Start of GIVEN INFORMATION

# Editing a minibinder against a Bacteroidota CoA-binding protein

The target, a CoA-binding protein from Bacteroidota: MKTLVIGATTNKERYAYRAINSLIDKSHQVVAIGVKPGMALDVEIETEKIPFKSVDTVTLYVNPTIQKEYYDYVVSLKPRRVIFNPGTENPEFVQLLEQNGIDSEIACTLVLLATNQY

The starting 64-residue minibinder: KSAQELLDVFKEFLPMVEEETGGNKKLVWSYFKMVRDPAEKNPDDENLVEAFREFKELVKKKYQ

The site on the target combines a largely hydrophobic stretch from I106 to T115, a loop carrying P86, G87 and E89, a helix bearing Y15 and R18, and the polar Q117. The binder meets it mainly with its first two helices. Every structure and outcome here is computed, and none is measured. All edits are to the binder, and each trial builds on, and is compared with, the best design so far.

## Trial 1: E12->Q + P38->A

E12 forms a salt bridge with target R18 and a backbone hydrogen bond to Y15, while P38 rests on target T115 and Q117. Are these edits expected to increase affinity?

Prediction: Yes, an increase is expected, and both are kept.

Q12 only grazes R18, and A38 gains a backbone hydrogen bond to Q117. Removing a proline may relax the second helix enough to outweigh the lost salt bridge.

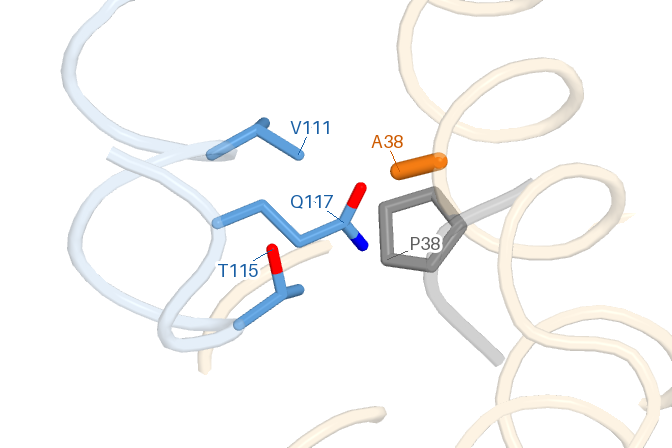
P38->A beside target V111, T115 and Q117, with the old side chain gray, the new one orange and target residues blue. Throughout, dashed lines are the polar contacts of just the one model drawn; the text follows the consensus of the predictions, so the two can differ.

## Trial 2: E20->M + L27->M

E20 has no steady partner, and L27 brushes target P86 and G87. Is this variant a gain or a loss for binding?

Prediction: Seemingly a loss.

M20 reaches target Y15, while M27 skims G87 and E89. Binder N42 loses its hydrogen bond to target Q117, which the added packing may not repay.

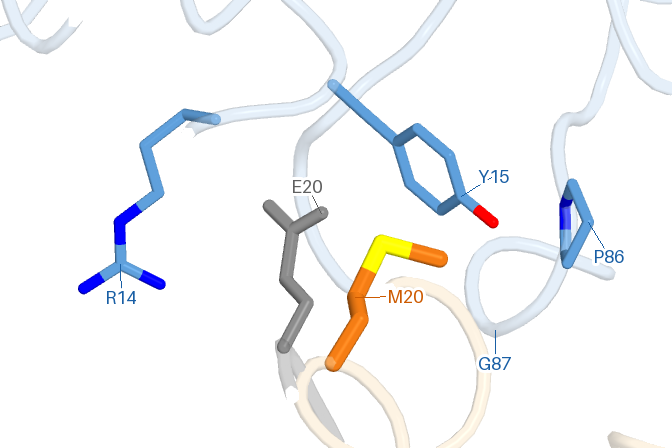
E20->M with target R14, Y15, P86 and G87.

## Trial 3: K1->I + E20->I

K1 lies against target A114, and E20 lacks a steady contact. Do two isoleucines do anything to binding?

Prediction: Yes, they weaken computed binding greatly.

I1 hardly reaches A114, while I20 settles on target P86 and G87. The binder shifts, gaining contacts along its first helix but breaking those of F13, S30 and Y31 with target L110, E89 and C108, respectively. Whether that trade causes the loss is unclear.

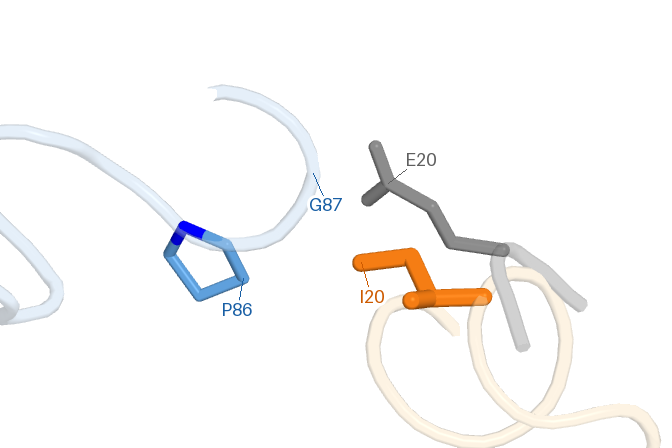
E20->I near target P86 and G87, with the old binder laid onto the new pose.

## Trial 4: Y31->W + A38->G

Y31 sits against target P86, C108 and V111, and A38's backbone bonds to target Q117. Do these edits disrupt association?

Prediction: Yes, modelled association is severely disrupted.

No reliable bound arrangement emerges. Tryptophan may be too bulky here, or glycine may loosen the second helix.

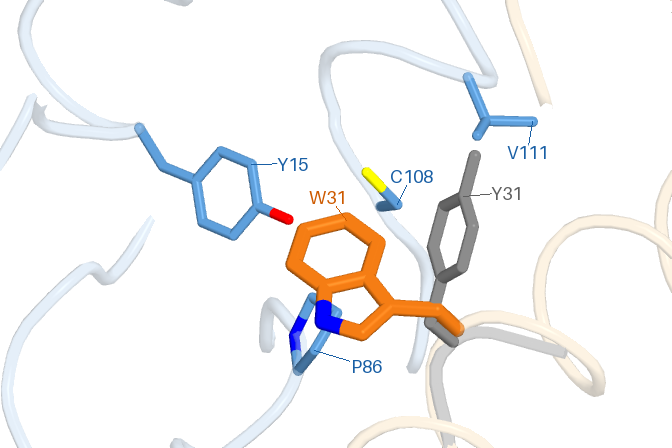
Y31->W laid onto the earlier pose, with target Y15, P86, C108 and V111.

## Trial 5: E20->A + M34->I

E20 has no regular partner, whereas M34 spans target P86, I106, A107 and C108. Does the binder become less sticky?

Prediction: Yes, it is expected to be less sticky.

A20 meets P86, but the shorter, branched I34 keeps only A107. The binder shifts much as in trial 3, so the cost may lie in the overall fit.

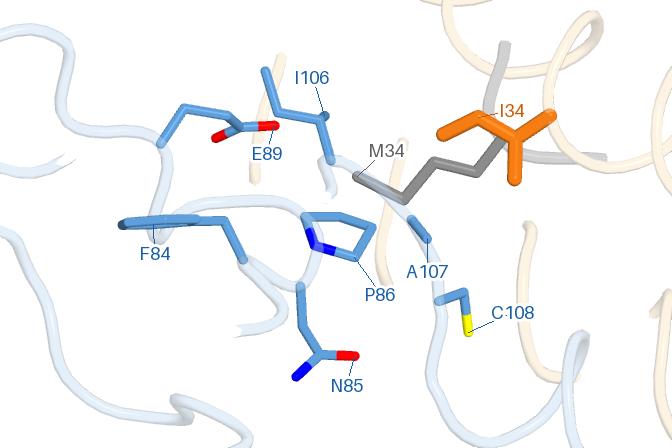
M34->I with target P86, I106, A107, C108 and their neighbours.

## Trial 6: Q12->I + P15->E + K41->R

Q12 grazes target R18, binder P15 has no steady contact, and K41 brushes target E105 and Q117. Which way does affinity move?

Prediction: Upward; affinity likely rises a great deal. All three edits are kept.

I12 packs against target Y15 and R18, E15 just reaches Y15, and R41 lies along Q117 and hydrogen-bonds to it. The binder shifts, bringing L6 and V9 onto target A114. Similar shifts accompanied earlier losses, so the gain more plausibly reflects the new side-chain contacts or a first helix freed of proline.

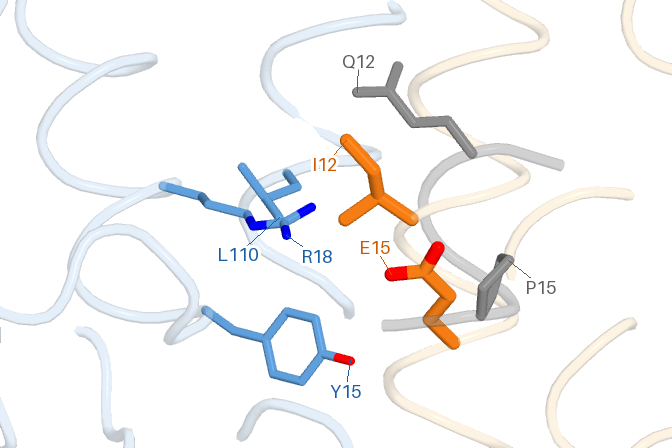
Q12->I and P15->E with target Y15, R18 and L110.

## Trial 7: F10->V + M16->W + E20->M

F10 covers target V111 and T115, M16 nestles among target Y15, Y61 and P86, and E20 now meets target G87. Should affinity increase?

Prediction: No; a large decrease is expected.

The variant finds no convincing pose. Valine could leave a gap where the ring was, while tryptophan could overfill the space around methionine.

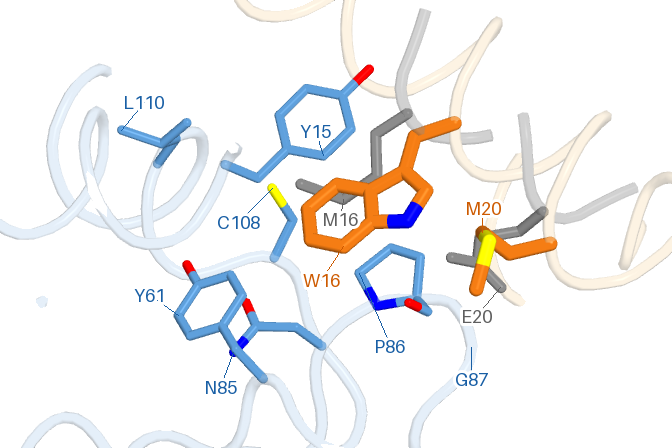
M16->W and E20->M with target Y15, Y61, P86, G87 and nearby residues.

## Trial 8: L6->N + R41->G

End of GIVEN INFORMATION

• EXERCISE OBJECTIVE: Which lines above contain the word "shifts"? Copy each one.

• SOLUTION BELOW:
I1 hardly reaches A114, while I20 settles on target P86 and G87. The binder shifts, gaining contacts along its first helix but breaking those of F13, S30 and Y31 with target L110, E89 and C108, respectively. Whether that trade causes the loss is unclear.
A20 meets P86, but the shorter, branched I34 keeps only A107. The binder shifts much as in trial 3, so the cost may lie in the overall fit.
I12 packs against target Y15 and R18, E15 just reaches Y15, and R41 lies along Q117 and hydrogen-bonds to it. The binder shifts, bringing L6 and V9 onto target A114. Similar shifts accompanied earlier losses, so the gain more plausibly reflects the new side-chain contacts or a first helix freed of proline.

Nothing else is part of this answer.